Masa nifas ( puepurium ) adalah masa setelah keluarnya placenta sampai alat – alat reproduksi pulih seperti sebelum hamil dan secara normal masa nifas berlangsung selama 6 minggu atau 40 hari. ( AsKeb Ibu Masa Nifas )
Masa nifas adalah periode sekitar 6 minggu sesudah melahirkan anak, ketika alat – alat reproduksi tengah kembali kepada kondisi normal. ( Barbara F. Weller, 2005 )
Jadi dapat disimpulkan bahwa masa nifas atau post partum adalah masa setelah kelahiran bayi pervaginam dan berakhir setelah alat-alat kandungan kembali seperti semula tanpa adanya komplikasi.

B. ETIOLOGI
1.    Penurunan kadar progesterone.
Progesteron menimbulkan relaksasi otot-otot rahim, sebaliknya estrogen meninggikan ketentraman otot rahim.
2.    Penurunan kadar progesterone.
Pada akhir kehamilan kadar oksitosin bertambah, oleh karena itu timbul kontraksi otot rahim.
3.    Keregangan otot-otot.
Dengan majunya kehamilan makin regang otot-otot dan otot-otot rahim makin rentan.
4.    Pengaruh janin.
Hypofisis dan kelenjar suprarenal janin rupa-rupanya juga memegang peranan oleh karena itu pada enencephalus kehamilan sering lebih lama dan biasa.
5.     Teori prostaglandin.
Teori prostaglandin yang dihasilkan dan decidua, disangka menjadi salah satu sebab permulaan persalinan. ( Rustma Muchtar, 1998 )


C. MANIFESTASI KLINIS
1. Perubahan Sistem Reproduksi.
a. Involusi Uterus.
Adalah kembalinya uterus ke keadaan sebelum hamil baik dalam bentuk maupun posisi. ( AsKeb Ibu Masa Nifas, 2011 ) Proses involusi berlangsung sekitar 6 minggu.
Selama proses involusi, uterus menipis dan mengeluarkan lochea yang digantikan dengan endometrium baru. Setelah kelahiran bayi dan placenta terlepas, otot uterus berkontraksi sehingga sirkulasi darah yang menuju uterus berhenti dan kejadian ini disebut iskemia.
Mengenai tinggi fundeus uterus dan berat uterus menurut masa involusi sebagai berikut :
1) Autoliysis
Autoliysis merupakan proses penghancuran diri sendiri yang terjadi di dalam otot uterine. Enzim proteolitik akan memendekkan jaringan otot yang telah sempat mengendur hingga 10 kali panjangnya dari semula dan 5 kali lebar dari semula selama kehamilan, atau dapat juga dikatakan sebagai pengrusakan secara langsung jaringan hipertropi yang berlebihan hal ini disebabkan karena penuruna hormone estrogen dan progesterone.
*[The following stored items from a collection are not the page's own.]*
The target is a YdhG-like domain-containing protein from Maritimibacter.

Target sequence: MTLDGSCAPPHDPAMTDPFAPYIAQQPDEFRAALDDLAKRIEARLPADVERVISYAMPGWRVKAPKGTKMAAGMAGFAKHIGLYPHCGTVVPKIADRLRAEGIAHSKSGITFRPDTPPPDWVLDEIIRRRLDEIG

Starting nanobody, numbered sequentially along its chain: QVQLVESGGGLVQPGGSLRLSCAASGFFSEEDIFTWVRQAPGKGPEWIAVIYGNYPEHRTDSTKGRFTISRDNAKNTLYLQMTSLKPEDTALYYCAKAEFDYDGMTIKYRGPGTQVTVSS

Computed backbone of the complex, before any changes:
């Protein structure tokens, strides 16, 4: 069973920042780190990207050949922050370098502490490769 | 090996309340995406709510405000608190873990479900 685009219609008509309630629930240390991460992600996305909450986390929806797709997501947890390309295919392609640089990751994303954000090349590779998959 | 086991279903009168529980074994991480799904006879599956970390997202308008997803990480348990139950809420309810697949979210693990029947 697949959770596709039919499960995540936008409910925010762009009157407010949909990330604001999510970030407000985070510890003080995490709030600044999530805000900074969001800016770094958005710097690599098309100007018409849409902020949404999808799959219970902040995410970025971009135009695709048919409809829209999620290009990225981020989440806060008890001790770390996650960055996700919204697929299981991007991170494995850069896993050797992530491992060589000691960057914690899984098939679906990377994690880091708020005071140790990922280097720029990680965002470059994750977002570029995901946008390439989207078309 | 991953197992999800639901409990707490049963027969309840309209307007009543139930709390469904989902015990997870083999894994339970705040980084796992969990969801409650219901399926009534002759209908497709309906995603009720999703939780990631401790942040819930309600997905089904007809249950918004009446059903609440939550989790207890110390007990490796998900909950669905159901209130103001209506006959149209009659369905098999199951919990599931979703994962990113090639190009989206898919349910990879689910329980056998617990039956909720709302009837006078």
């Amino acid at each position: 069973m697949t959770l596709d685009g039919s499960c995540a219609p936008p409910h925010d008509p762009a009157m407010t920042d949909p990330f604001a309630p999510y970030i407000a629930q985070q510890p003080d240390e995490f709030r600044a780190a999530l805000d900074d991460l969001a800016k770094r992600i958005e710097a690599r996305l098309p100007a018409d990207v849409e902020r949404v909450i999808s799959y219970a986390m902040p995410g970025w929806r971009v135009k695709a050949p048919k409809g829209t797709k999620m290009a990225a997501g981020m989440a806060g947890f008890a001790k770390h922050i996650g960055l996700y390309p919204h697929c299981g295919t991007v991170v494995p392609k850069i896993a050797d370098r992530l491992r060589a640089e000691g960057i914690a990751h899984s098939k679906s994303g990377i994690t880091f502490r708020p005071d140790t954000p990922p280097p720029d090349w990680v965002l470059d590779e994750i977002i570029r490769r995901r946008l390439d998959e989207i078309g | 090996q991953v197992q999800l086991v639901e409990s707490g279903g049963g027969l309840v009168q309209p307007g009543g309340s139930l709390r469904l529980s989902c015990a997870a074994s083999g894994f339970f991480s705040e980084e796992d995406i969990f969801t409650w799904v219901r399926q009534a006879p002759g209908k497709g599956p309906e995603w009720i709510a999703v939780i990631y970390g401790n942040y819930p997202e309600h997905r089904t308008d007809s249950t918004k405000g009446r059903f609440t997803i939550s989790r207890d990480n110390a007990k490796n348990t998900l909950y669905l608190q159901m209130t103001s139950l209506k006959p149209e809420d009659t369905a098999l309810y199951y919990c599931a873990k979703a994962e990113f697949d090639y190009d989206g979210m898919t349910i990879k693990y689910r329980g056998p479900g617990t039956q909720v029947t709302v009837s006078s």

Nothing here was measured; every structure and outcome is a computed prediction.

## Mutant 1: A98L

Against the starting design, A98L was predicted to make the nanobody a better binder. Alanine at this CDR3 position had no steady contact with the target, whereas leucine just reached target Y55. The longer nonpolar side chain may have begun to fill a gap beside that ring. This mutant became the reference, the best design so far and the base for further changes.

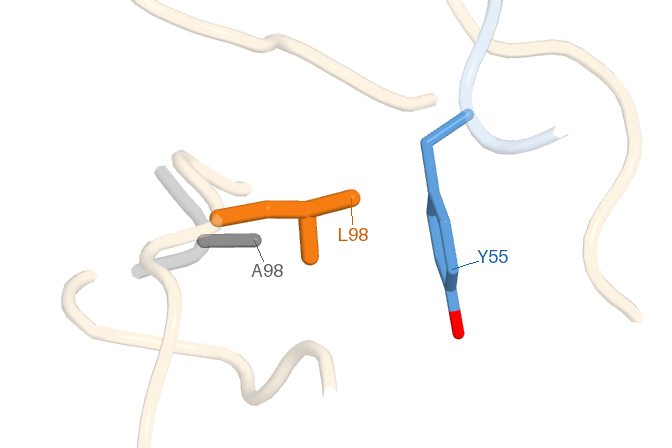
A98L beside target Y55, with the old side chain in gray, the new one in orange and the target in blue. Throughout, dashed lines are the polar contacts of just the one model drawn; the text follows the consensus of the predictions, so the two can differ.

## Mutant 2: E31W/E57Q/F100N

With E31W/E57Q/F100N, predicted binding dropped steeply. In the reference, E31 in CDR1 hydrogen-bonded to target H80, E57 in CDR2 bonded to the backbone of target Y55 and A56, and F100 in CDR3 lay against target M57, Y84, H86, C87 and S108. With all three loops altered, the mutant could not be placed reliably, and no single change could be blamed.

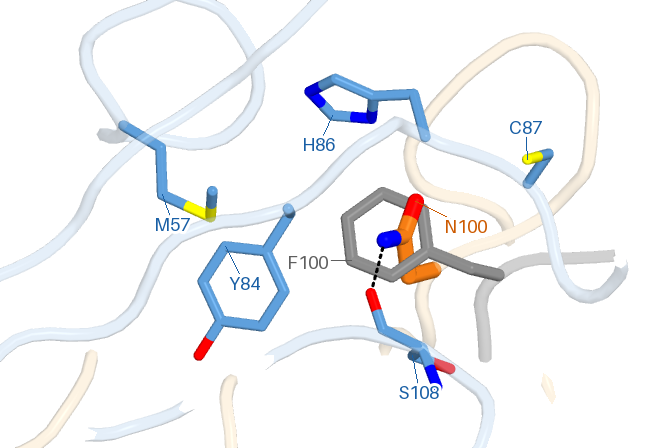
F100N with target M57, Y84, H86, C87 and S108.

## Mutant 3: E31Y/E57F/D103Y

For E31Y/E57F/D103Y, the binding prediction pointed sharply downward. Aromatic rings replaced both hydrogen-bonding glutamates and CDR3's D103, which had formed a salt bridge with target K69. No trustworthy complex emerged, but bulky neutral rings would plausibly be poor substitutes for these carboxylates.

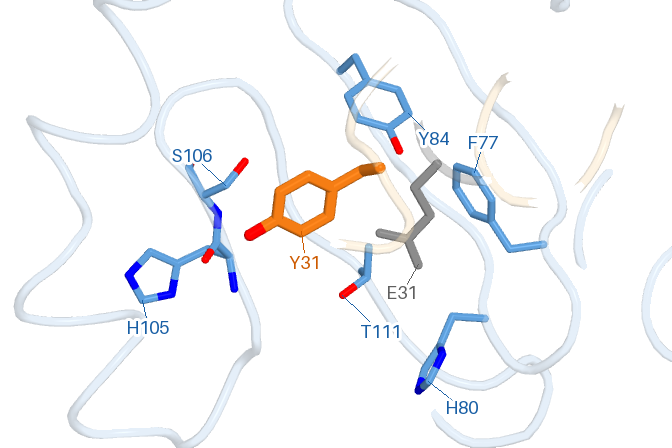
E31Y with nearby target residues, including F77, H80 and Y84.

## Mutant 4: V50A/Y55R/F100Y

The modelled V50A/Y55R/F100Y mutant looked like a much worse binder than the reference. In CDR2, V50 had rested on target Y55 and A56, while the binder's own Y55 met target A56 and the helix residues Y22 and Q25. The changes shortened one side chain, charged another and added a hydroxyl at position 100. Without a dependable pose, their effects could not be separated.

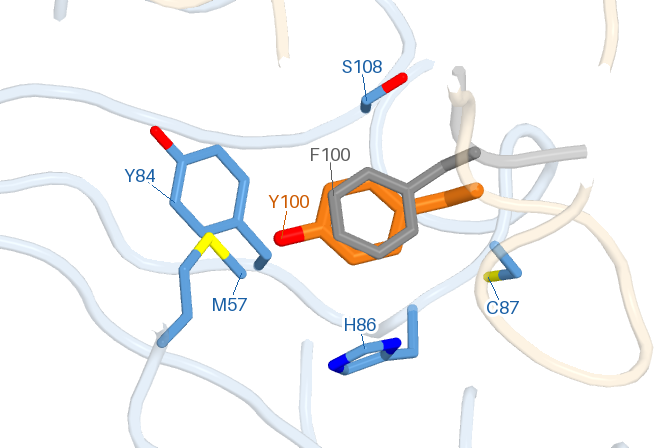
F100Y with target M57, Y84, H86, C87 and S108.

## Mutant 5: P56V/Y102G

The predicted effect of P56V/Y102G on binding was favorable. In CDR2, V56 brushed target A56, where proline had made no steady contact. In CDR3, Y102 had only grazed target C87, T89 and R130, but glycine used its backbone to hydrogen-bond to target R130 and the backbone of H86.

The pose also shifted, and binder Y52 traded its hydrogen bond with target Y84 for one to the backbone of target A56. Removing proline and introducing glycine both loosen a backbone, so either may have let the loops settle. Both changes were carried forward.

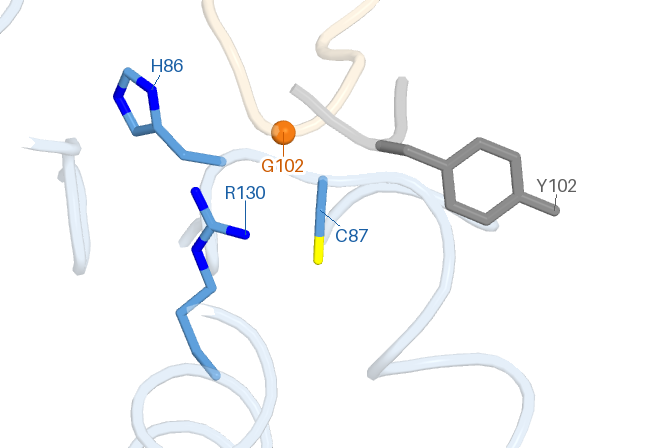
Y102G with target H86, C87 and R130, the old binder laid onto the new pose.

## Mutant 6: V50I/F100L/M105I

Sitoplasma sel yang berlebih akan tercerna sendiri sehingga tertinggal jaringan fibroelastic dalam jumlah renik sebagai bukti kehamilan.
2) Atrofi jaringan
Jaringan yang berpoliferasi dengan adanya estrogen dalam jumlah besar, kemudian mengalami atrofi sebagai reaksi terhadap penghentian produksi estrogen yang menyertai pelepasan placenta. Selain perubahan atrofi pada otot – otot uterus, lapisan deciduas akan mengalami atrofi dan terlepas dengan meninggalkan lapisan basal yang akan beregenerasi menjadi endometrium yang baru.
3) Efek Oksitosin ( kontraksi )
Intensitas kontraksi uterus meningkat secara bermakna segera setelah bayi lahir, diduga terjadi sebagai respon terhadap penurunan volume intrauterine yang sangat besar. Hormone oksitosin yang terlepas dari kelenjar hipofisis memperkuat dan mengatur kontraksi uterus, mengompresi pembuluh darah dan membantu proses hemostasis. Kontraksi dan retraksi otot uterin akan mengurangi suplai darah ke uterus. Proses ini akan membantu mengurangi bekas luka tempat implantasi plasenta serta mengurangi perdarahan. Luka bekas perlekatan plasenta memerlukan waktu 8 minggu untuk sembuh total.
Selama 1 – 2 jam pertama post partum intensitas kontraksi uterus bisa berkurang dan menjadi teratur. Karena itu penting sekali menjaga dan mempertahankan kontraksi uterus pada masa ini. Suntikan oksitosin biasanya diberikan secara intravena atau intramuscular segera setelah kepala bayi lahir. Pemberian ASI segera setelah bayi lahir akan merangsang pelepasan oksitosin karena isapan bayi pada payudara.
Bila uterus tidak mengalami atau terjadi kegagalan dalam proses involusi disebut dengan subinvolusi. Subinvolusi dapat disebabkan oleh infeksi dan tertinggalnya sisa plasenta / perdarahan lanjut ( post partum haemorrhage )

b. Lochea
Lochea adalah ekskresi cairan rahim selama masa nifas. Lochea mengandung darah dan sisa jaringan decidua yang nekrotik dari dalam uterus. Lochea mempunyai reaksi basa / alkalis yang dapat membuat organism berkembang lebih cepat daripada kondisi asam yang ada pada vagina normal. Lochea mempunyai bau amis / anyir seperti darah menstruasi. Lochea yang berbau tidak sedap menandakan adanya infeksi. Lochea terdiri dari 4 jenis, yaitu :
·         Lochea Rubra / Merah ( cruentra )
Lochea ini muncul pada hari ke 1 – 4 masa postpartum. Cairan yang keluar berwarna merah, karena berisi darah segar, jaringan sisa – sisa plasenta, dinding rahim, lemak bayi, lanugo ( rambut bayi ) dan mekonium.
·         Lochea Sanguinolenta
Cairan yang keluar berwarna merah kecoklatan dan berlendir. Berlangsung dari hari ke 4 – 7.


·         Lochea Serosa
Lochea ini berwarna kuning kecoklatan karena mengandung serum, leukosit, dan robekan / laserasi plasenta. Muncul pada hari ke 7 – 14 postpartum.
·         Lochea Alba / Putih
Mengandung leukosit, sel decidua, sel epitel, selaput lender serviks dan serabut jaringan yang mati, bisa berlangsung selama 2 – 6 minggu postpartum.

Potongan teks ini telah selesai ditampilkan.